I feel for ya! How did you cope?

I always tend to freak out and assume it is worse than it really is.
 
And if it wasn't for A-1. could the relationship continue in a cordial manner?

****, I think I'm drunk!

I'm sorta there after the crawfish boil, but yeah, it would've been relatively cool between us if not for the A-1.
 
It is good to report JOE IS GOING HOME TODAY!

His stress test results came out satisfactorily. His blood pressure has remained stable. The groin bleed has not extended and will most probably resolve on its own. Yesterday's excruciating pain in the head has returned to being more of a pain in the butt.

As Joe has found out, a hospital may be a nice place to "visit" (when you need it), but you certainly don't want to permanently pitch tent there...............or visit too often. [A message for all of us to take care of ourselves, and to never take our health for granted.]
 
It is good to report JOE IS GOING HOME TODAY!

His stress test results came out satisfactorily. His blood pressure has remained stable. The groin bleed has not extended and will most probably resolve on its own. Yesterday's excruciating pain in the head has returned to being more of a pain in the butt.

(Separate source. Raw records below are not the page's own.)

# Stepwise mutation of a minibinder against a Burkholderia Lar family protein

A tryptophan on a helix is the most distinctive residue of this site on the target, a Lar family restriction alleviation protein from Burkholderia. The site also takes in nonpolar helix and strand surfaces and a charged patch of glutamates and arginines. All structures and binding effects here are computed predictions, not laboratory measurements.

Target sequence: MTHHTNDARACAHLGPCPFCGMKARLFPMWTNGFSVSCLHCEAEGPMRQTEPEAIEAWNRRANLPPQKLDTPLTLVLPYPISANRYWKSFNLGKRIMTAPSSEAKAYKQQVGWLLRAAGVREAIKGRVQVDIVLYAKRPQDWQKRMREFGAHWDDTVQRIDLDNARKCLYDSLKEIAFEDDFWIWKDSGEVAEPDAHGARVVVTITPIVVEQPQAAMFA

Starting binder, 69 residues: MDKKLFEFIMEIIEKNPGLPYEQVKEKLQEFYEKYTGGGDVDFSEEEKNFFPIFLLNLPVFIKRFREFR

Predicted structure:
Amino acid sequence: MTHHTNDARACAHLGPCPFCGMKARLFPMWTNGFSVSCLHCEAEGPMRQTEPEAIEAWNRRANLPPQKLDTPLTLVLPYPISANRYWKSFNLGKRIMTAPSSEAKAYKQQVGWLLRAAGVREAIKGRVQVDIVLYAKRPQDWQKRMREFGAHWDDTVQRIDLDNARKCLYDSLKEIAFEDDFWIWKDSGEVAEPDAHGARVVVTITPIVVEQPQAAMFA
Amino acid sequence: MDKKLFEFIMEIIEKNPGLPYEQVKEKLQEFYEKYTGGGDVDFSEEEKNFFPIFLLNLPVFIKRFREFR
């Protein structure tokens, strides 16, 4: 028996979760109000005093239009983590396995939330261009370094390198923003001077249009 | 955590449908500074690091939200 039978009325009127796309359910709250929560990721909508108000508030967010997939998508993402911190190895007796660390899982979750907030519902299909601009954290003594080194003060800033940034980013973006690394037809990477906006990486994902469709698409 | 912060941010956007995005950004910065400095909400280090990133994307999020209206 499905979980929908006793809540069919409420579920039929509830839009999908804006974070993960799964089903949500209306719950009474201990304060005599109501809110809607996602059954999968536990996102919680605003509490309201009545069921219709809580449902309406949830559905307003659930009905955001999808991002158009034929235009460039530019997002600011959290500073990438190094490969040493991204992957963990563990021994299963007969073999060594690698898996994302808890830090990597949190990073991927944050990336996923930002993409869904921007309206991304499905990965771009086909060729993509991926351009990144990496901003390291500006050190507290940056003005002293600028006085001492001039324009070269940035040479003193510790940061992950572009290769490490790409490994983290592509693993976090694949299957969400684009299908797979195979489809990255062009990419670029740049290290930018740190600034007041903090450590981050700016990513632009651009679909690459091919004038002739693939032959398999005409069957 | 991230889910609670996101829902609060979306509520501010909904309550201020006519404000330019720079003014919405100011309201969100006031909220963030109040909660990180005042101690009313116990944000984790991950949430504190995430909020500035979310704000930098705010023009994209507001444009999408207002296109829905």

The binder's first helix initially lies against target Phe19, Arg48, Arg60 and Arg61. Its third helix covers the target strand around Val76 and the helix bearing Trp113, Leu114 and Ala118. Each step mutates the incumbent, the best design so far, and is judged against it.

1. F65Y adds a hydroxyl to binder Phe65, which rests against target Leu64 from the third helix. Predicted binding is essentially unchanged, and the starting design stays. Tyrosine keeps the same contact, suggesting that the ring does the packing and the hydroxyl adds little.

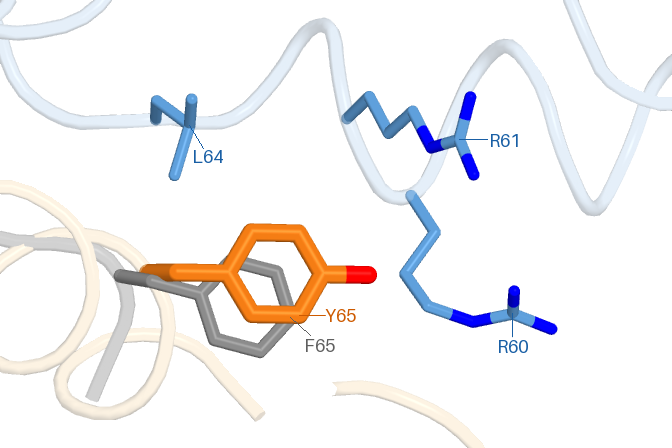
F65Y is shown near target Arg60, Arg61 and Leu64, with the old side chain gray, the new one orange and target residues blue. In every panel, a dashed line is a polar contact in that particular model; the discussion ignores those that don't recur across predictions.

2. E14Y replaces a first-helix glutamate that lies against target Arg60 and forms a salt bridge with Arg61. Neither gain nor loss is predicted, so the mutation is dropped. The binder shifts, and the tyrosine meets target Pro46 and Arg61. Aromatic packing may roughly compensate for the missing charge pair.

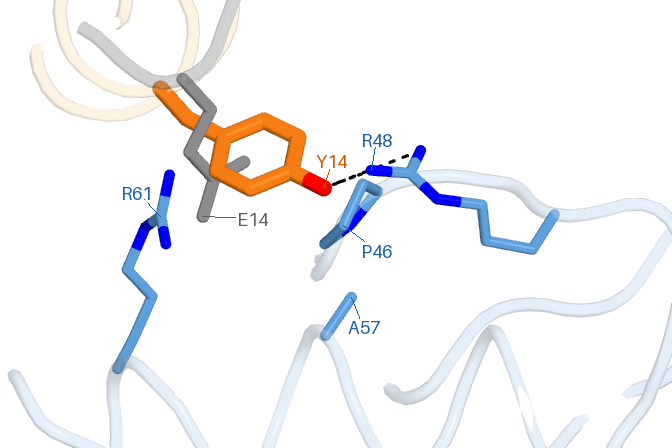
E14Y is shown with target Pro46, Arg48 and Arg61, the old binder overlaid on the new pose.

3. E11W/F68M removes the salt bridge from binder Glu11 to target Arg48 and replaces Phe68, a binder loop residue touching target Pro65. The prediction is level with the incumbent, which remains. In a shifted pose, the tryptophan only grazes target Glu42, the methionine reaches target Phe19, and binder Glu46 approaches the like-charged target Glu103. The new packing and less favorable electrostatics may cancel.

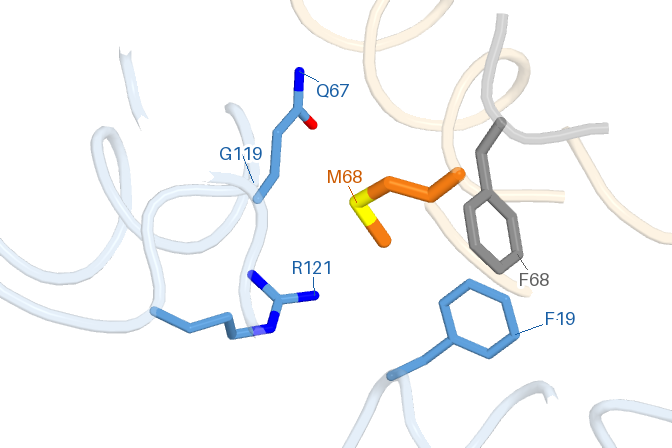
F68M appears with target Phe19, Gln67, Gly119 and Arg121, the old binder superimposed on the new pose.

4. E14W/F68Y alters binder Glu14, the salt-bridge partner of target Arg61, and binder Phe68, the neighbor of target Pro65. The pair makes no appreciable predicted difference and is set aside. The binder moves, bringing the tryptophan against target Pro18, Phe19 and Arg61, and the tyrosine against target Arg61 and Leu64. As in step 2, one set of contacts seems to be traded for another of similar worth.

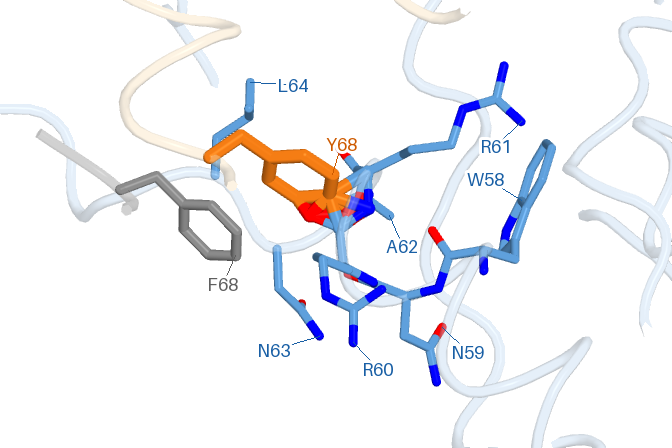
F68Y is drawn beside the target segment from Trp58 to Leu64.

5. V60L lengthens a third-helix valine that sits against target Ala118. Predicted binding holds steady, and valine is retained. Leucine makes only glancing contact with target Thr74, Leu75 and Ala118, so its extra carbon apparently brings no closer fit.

As Joe has found out, a hospital may be a nice place to "visit" (when you need it), but you certainly don't want to permanently pitch tent there...............or visit too often. [A message for all of us to take care of ourselves, and to never take our health for granted.]

Yep ... Joe's really paid a price to make us realize we aren't bullet proof ( not that we ever were ) anymore . So if something good comes out of Joe's ordeal , it's that we need to heed the warnings so that way we can all grow old .

Take care Joe .
 
It is good to report JOE IS GOING HOME TODAY!

His stress test results came out satisfactorily. His blood pressure has remained stable. The groin bleed has not extended and will most probably resolve on its own. Yesterday's excruciating pain in the head has returned to being more of a pain in the butt.

As Joe has found out, a hospital may be a nice place to "visit" (when you need it), but you certainly don't want to permanently pitch tent there...............or visit too often. [A message for all of us to take care of ourselves, and to never take our health for granted.]

That is great news! Thanks for all your updates and info.